Why NDAs Are Essential When Selling Your Business
- Laura Racky
- Apr 7
- 1 min read

When preparing to sell a business, discussions often focus on valuation, negotiation, and due diligence. But before any of that starts, there's one essential safeguard: a well-drafted Non-Disclosure Agreement (NDA).
NDAs protect your confidential business information when engaging with potential buyers — ensuring your sensitive data stays private, even if the deal doesn’t proceed.
What Is an NDA and Why Does It Matter?
An NDA (also called a confidentiality agreement) legally restricts the other party from using or sharing any information disclosed during sale discussions.
This includes:
Financial statements.
Client and supplier lists.
Strategic plans and pricing models.
Intellectual property.
Trade secrets.
Staff and contractor information
Without an NDA, you risk competitors or opportunistic parties using this information to their advantage if negotiations fall through.
What Should an NDA Include?
An effective NDA tailored to a business sale should:
Define “confidential information” broadly (including verbal, written, and electronic disclosures).
Restrict use of the information strictly for evaluating the sale.
Limit who within the buyer’s organisation can access the data.
Require return or destruction of documents if the sale doesn’t proceed.

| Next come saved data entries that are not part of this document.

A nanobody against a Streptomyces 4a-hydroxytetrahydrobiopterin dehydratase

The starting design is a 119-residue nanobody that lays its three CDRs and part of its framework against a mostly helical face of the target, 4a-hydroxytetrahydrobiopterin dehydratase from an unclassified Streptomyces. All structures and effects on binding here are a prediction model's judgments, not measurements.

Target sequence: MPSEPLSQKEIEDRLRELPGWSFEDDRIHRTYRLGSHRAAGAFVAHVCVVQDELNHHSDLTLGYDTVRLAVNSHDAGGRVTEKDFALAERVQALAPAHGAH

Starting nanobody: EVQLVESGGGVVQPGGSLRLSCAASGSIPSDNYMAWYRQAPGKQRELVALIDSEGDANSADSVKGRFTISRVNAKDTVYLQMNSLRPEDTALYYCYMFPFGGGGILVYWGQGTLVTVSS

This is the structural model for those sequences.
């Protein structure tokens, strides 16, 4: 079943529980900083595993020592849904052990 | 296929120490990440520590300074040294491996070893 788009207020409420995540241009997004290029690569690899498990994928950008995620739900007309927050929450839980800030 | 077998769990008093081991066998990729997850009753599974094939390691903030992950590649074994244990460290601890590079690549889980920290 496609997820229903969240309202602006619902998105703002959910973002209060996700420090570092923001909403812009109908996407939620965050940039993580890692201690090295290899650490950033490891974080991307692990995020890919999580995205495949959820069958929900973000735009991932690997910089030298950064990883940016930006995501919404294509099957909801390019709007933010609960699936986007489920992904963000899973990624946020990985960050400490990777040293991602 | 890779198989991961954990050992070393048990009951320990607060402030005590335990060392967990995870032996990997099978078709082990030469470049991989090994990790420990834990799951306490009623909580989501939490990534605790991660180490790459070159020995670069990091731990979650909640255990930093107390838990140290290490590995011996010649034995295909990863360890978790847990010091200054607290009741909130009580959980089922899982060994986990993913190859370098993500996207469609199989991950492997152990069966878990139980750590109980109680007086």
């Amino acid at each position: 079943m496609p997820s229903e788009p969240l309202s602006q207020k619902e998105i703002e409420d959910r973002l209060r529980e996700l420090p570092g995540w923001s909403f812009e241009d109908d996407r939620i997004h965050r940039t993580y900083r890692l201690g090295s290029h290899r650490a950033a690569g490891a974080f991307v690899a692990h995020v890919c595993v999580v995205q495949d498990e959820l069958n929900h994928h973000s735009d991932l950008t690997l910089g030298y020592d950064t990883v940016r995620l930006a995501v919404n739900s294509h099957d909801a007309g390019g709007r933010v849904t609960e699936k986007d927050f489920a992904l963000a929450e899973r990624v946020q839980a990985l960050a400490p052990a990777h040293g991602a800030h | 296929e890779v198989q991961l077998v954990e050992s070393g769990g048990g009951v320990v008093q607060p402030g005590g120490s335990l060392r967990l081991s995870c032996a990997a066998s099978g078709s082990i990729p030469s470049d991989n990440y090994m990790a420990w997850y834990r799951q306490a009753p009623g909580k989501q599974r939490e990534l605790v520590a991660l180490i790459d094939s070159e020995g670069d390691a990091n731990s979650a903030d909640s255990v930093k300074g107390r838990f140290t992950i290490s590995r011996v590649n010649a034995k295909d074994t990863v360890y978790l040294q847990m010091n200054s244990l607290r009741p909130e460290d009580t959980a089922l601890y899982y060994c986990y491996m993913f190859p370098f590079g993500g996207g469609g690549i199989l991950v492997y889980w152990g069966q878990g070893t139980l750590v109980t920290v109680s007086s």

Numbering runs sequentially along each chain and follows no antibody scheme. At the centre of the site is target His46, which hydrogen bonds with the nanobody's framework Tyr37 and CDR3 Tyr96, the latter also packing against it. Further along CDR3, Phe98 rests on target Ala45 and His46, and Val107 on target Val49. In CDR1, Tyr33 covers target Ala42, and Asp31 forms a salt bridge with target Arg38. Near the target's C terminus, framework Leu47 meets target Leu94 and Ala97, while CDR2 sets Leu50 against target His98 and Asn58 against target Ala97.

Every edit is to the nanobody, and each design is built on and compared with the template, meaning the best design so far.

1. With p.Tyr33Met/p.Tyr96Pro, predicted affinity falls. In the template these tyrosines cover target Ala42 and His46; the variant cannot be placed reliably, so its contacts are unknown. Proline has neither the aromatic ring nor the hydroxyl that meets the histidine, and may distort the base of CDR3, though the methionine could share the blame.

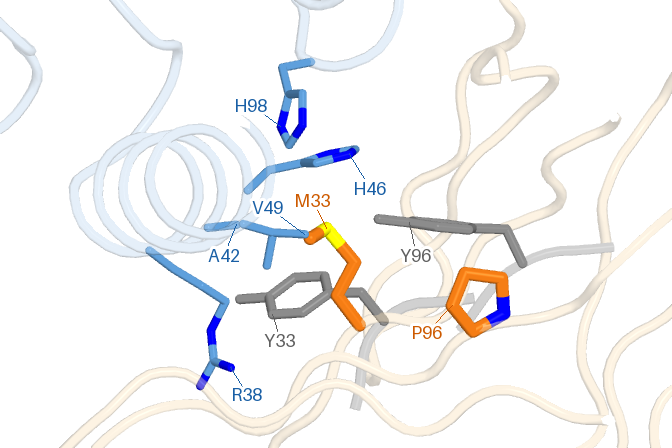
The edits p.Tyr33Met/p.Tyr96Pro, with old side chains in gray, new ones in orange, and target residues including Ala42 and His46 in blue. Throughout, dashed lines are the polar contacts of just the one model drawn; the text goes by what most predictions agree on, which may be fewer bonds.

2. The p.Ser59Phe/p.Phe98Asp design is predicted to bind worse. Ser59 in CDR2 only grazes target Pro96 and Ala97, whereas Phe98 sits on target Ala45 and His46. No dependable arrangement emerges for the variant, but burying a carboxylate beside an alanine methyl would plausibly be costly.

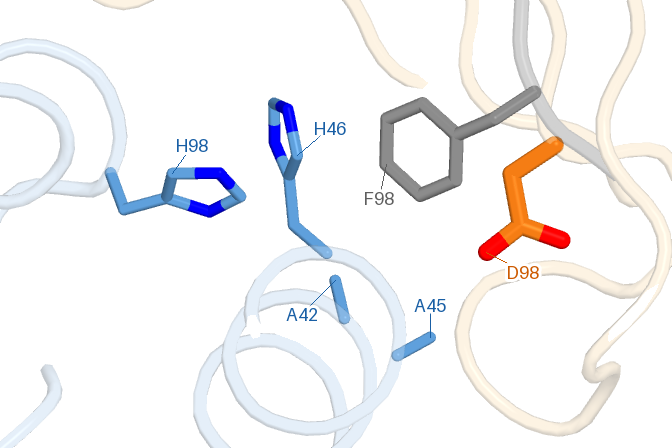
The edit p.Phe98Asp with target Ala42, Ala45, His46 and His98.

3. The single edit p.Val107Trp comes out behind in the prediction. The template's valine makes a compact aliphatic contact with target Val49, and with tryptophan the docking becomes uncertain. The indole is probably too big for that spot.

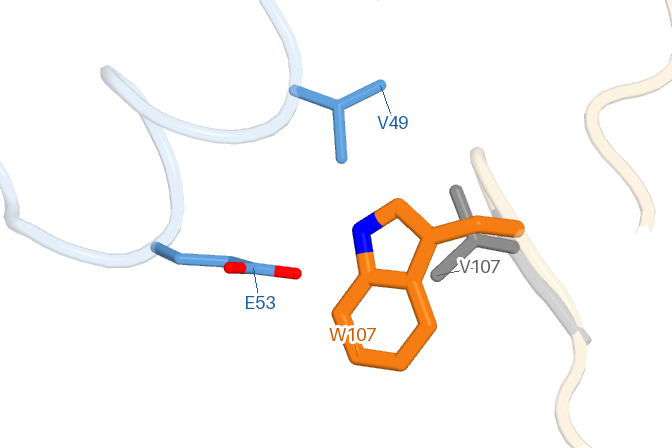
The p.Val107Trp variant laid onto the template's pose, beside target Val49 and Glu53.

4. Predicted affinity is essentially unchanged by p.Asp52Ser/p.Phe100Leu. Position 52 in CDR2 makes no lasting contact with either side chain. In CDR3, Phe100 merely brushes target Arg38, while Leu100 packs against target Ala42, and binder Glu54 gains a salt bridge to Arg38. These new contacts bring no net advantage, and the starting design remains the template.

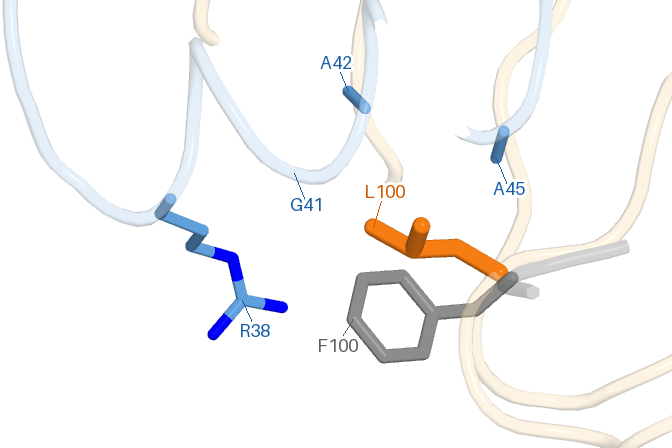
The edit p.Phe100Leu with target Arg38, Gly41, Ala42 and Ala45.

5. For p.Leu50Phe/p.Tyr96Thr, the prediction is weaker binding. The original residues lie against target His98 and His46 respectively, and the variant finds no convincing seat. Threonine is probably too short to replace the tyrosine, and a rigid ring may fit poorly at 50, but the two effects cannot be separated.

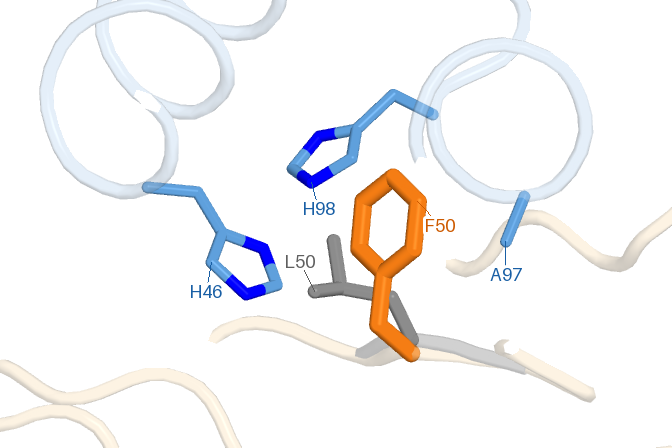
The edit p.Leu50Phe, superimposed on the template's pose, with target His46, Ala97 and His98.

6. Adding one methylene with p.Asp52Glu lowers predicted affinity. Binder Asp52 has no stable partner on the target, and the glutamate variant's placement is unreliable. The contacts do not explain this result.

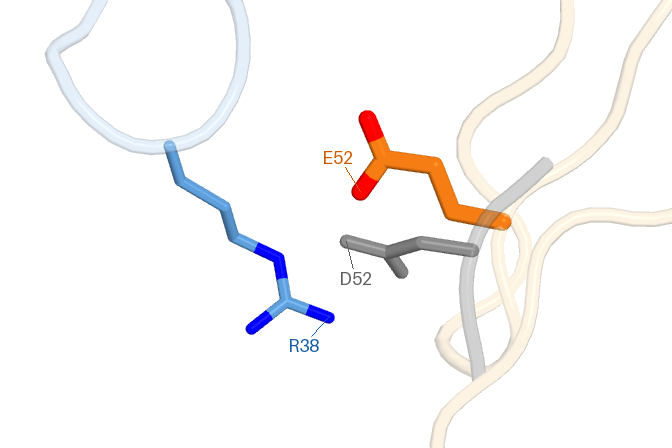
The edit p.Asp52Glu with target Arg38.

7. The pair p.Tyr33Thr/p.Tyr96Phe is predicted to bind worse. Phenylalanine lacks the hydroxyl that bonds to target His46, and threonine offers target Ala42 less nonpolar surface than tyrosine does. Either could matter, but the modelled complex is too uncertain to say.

State how long obligations last post-discussion.
Outline remedies and legal consequences for breaches.
NDAs may be one-way (just the seller discloses information) or mutual (both parties share confidential data).
Avoid Generic Templates
A boilerplate NDA won’t cover the nuances of your business or the specifics of a sale transaction. An overly narrow or broad agreement can either leave you unprotected or discourage serious buyers.
LLGOLD Tip: Never disclose sensitive business details without an NDA in place. Engage legal counsel early to ensure the NDA is enforceable, practical, and aligned with your commercial objectives.